With the new moniker, Taramis played regularly throughout Melbourne, including the 1986 Metal for Melbourne festival in June that year. Later in the year, the band recorded their debut album, Queen of Thieves, which was released on the Metal for Melbourne record label in August 1987. Before the album's release, Komorr was replaced by bassist Evan Harris. The group toured interstate and Queen of Thieves was re-released internationally by Metal Blade, one of the first Australian metal releases to receive international distribution. The album was warmly received in Europe. The band was to support Metallica on their upcoming 1986 tour of Australia, which was cancelled due to the death of Cliff Burton.

Early in 1990, Robertson left Taramis and was replaced by guitarist George Larin (ex-New Religion, Nothing Sacred) on lead guitar. In April 1991 the band released their second album, Stretch of the Imagination through Rising Sun Productions. In 1992, Taramis supported Sepultura and Ian Gillan on the Melbourne dates of their Australian tours and began writing tracks for a third album. Taramis disbanded in 1993 and the album was abandoned.
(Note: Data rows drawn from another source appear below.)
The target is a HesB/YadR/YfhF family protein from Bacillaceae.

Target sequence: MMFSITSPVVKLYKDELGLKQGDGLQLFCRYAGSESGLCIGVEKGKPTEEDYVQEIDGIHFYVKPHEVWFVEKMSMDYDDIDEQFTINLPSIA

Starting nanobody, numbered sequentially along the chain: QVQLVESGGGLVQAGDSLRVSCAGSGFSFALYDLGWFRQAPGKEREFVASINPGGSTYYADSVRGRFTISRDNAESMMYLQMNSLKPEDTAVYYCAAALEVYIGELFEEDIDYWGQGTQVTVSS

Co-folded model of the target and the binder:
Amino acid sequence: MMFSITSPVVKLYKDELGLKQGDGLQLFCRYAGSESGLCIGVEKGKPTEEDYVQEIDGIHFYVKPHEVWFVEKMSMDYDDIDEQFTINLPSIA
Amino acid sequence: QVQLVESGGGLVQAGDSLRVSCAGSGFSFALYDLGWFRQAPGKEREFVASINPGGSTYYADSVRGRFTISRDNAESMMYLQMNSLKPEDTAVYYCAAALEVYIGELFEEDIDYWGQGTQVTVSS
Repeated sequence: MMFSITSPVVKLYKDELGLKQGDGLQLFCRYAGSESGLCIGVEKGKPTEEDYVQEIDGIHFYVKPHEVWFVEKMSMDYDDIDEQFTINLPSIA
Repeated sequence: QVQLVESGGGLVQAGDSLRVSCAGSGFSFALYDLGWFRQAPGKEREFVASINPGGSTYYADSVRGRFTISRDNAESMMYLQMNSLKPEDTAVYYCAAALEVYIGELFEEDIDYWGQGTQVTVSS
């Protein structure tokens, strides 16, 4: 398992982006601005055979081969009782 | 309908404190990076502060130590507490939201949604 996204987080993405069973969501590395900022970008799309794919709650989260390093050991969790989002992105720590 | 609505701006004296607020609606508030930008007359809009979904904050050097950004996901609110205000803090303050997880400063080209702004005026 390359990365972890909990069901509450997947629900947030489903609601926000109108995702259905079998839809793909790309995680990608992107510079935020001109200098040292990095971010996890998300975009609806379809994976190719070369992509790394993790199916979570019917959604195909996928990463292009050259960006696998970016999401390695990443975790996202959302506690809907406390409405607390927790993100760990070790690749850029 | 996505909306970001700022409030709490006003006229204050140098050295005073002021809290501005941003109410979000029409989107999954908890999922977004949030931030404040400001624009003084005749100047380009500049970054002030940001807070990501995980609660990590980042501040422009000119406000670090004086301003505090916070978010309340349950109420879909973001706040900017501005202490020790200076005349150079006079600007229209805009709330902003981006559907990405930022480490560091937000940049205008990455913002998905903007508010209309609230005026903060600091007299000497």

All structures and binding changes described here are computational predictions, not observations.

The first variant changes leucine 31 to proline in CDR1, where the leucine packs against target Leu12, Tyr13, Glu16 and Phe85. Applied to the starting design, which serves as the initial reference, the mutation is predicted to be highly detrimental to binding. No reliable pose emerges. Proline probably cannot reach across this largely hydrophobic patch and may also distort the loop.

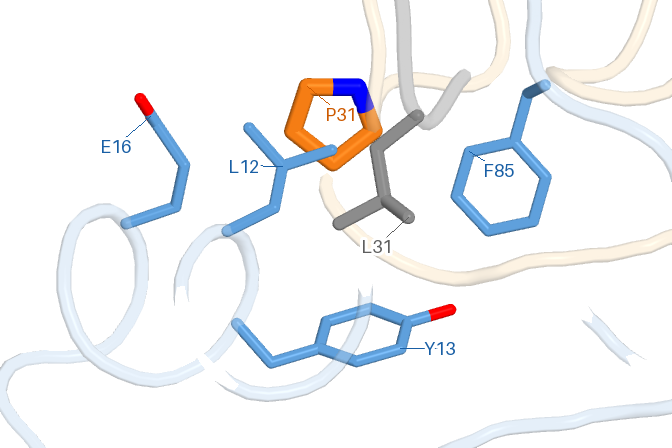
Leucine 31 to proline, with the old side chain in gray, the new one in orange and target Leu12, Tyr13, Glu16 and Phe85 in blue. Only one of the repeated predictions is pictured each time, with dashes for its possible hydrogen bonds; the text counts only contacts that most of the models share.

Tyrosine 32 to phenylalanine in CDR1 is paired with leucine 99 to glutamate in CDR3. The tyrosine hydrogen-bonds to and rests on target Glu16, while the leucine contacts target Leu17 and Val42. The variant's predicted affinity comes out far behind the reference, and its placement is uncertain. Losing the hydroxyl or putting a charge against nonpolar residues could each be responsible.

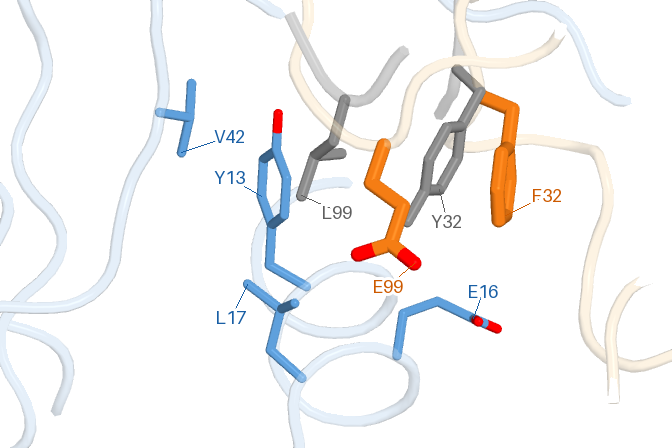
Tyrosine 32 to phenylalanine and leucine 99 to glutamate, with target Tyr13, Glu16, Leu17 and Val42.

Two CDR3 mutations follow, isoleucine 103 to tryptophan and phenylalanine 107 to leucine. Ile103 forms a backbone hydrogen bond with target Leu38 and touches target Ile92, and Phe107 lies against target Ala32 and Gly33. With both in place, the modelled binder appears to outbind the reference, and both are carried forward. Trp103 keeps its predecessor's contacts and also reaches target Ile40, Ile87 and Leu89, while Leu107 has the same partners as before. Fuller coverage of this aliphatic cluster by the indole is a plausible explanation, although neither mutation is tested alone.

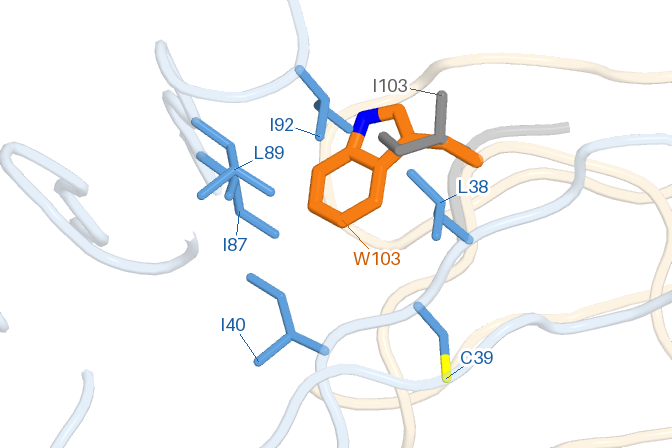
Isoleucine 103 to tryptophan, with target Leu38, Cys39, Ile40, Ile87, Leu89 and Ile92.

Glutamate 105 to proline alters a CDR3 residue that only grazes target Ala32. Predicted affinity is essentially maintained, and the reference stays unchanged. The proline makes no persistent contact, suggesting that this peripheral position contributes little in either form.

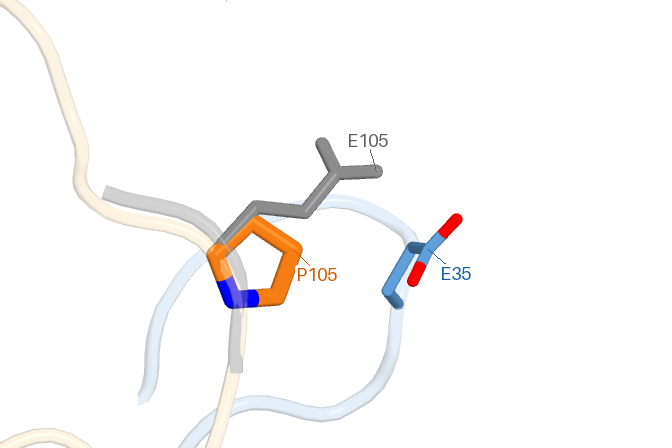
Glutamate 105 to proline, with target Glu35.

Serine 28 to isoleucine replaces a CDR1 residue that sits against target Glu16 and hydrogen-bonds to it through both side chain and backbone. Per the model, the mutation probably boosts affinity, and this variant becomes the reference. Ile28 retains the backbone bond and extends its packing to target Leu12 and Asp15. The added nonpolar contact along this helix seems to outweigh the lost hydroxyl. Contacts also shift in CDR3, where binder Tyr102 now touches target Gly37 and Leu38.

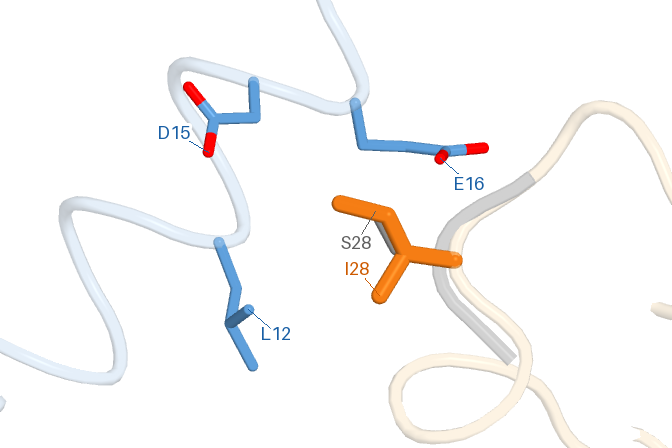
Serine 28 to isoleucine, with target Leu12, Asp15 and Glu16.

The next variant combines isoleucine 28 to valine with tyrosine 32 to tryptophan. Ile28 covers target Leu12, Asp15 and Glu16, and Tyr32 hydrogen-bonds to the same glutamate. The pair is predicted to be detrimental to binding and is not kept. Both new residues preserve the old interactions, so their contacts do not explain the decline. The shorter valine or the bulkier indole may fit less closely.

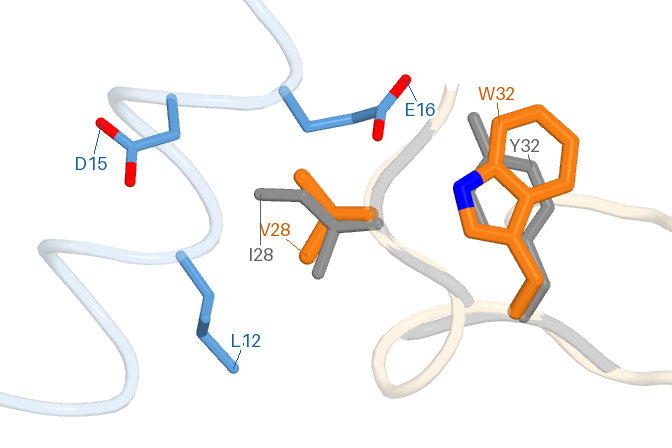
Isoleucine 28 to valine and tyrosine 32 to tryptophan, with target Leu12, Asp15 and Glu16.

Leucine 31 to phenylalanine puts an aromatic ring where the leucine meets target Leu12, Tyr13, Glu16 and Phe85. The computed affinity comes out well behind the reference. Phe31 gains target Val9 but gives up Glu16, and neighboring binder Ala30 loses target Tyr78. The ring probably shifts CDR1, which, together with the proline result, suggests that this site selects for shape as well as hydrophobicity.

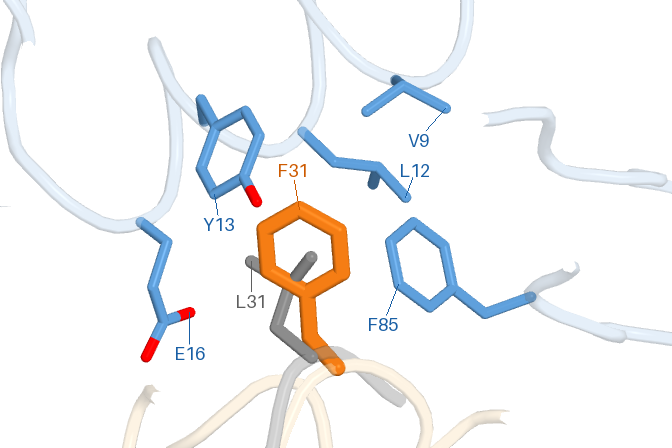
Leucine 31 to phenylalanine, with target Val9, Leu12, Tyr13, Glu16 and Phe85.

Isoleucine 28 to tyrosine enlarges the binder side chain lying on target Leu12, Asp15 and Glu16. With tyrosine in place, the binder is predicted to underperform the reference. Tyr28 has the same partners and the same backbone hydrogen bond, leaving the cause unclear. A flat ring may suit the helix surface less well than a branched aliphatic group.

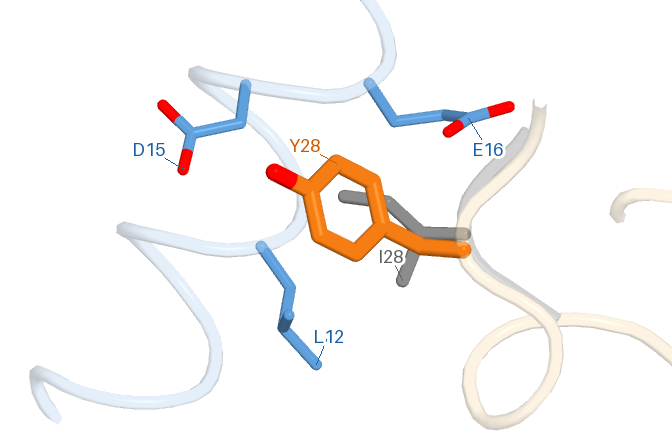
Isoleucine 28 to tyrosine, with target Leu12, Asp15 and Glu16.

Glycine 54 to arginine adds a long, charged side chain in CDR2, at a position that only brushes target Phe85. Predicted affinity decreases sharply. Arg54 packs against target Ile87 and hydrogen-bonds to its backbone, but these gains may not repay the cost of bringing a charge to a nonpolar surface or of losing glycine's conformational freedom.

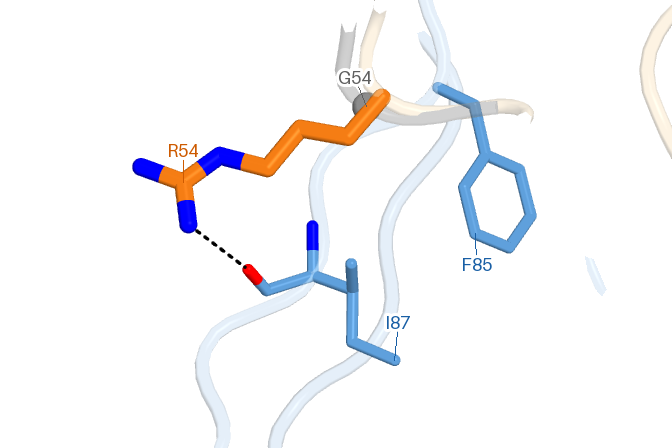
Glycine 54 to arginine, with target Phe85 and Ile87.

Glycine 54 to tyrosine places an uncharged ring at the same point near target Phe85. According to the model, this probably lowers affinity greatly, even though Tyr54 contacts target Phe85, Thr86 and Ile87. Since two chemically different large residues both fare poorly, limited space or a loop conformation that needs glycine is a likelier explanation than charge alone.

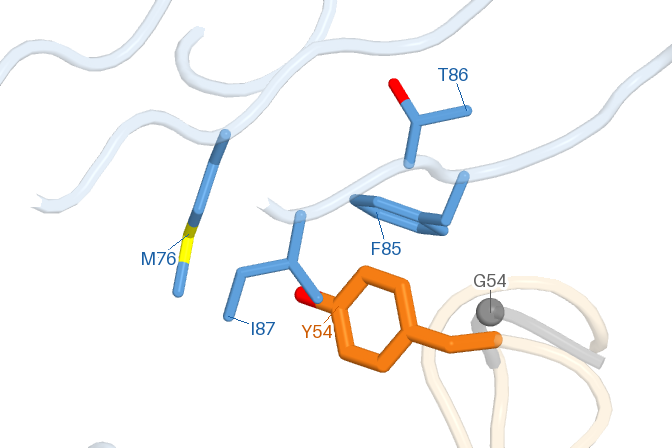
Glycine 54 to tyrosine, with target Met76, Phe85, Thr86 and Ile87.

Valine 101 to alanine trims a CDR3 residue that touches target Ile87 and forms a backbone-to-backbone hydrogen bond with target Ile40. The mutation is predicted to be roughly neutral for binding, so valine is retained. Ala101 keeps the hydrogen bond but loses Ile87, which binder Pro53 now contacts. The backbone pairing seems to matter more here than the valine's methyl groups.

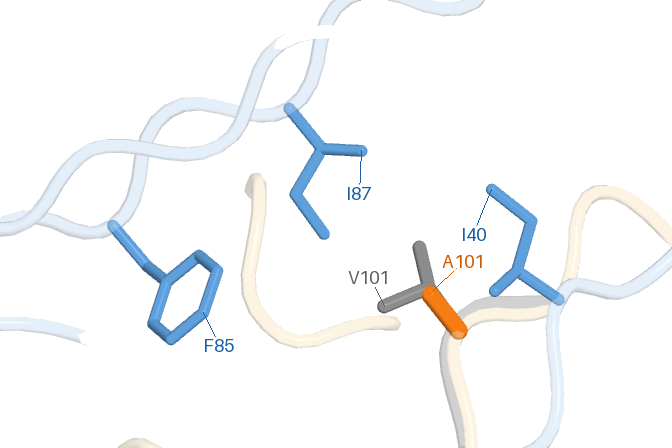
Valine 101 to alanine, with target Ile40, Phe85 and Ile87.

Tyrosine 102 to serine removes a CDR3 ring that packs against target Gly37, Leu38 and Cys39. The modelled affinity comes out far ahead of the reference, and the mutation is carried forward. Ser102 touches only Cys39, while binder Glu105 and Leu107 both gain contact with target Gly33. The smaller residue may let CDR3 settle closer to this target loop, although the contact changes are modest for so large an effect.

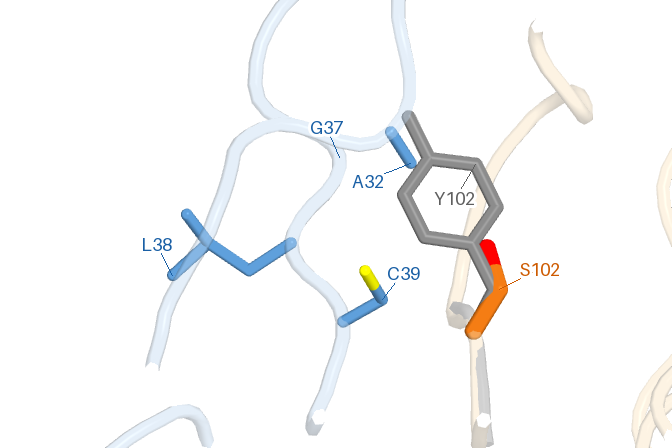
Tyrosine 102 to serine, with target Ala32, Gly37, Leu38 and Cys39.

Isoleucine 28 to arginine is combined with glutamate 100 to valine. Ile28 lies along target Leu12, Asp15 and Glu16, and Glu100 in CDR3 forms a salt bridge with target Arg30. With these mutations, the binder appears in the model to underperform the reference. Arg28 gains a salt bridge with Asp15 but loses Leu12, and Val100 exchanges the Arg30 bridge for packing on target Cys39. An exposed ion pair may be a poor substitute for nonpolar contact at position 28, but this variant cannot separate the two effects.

===Post-breakup and reunions===

Shane Southby moved to Sydney and eventually became a member of the Merv Brewer Steel Guitar Band before relocating to New Zealand. George Larin developed his own self-titled project and would rejoin Nothing Sacred in the 2010s. In 2000, Dave Browne joined Clauz, a three-piece metal group who released one album Strict Regime, in 2002. Evan Harris would play bass for numerous Australian metal groups including Black Majesty, Vulvagun, Eyefear and Australian progressive rock musician Steve Turner.

On 6 January 2009 Dave Browne died at the age of 44 years;. Taramis reunited in June 2009 to play a benefit concert in Dave Browne's honour, with Evan Harris, Craig Robertson, George Larin and Chris Phillips (ex-Mass Confusion) on drums. Both of Taramis' albums were re-released that same year through My Graveyard Productions. Taramis reunited again in 2017 for the Metal for Melbourne reunion show with Errol Willenburg (ex-Light Force) on drums.

In 2019, Taramis hinted at possible European shows for 2020 and 2021 from their Facebook page, but these did not eventuate due to the COVID-19 pandemic. Both Taramis albums were re-issued again in 2022 through German label Golden Core Records.

==Discography==
- Blood & Honour (as Prowler) (1985)
- Queen of Thieves (1987)
- Stretch of the Imagination (1991)

==Members==

- Shane Southby - vocals (1983–1993, 2009, 2017)
- Dave Browne - drums (1985–1993 d.2009)
- Craig Robertson - guitars (1983–1990, 2009, 2017)
- George Larin - guitars (1988–1993, 2009, 2017)
- Evan Harris - bass (1988–1993, 2009, 2017)
- Mick "Lights" Cawthan - guitars (1983–1984)
- Danny Komorr - bass (1983–1987)
- Joe Cordina - drums (1983–1985)
- Andrew Rigo - guitar (1985)
- Chris Phillips - drums (2009)
- Errol Willenburg - drums (2017)

==Sources==

- McFarlane, Ian (1999). "Whammo Homepage" Note: Archived [on-line] copy has limited functionality.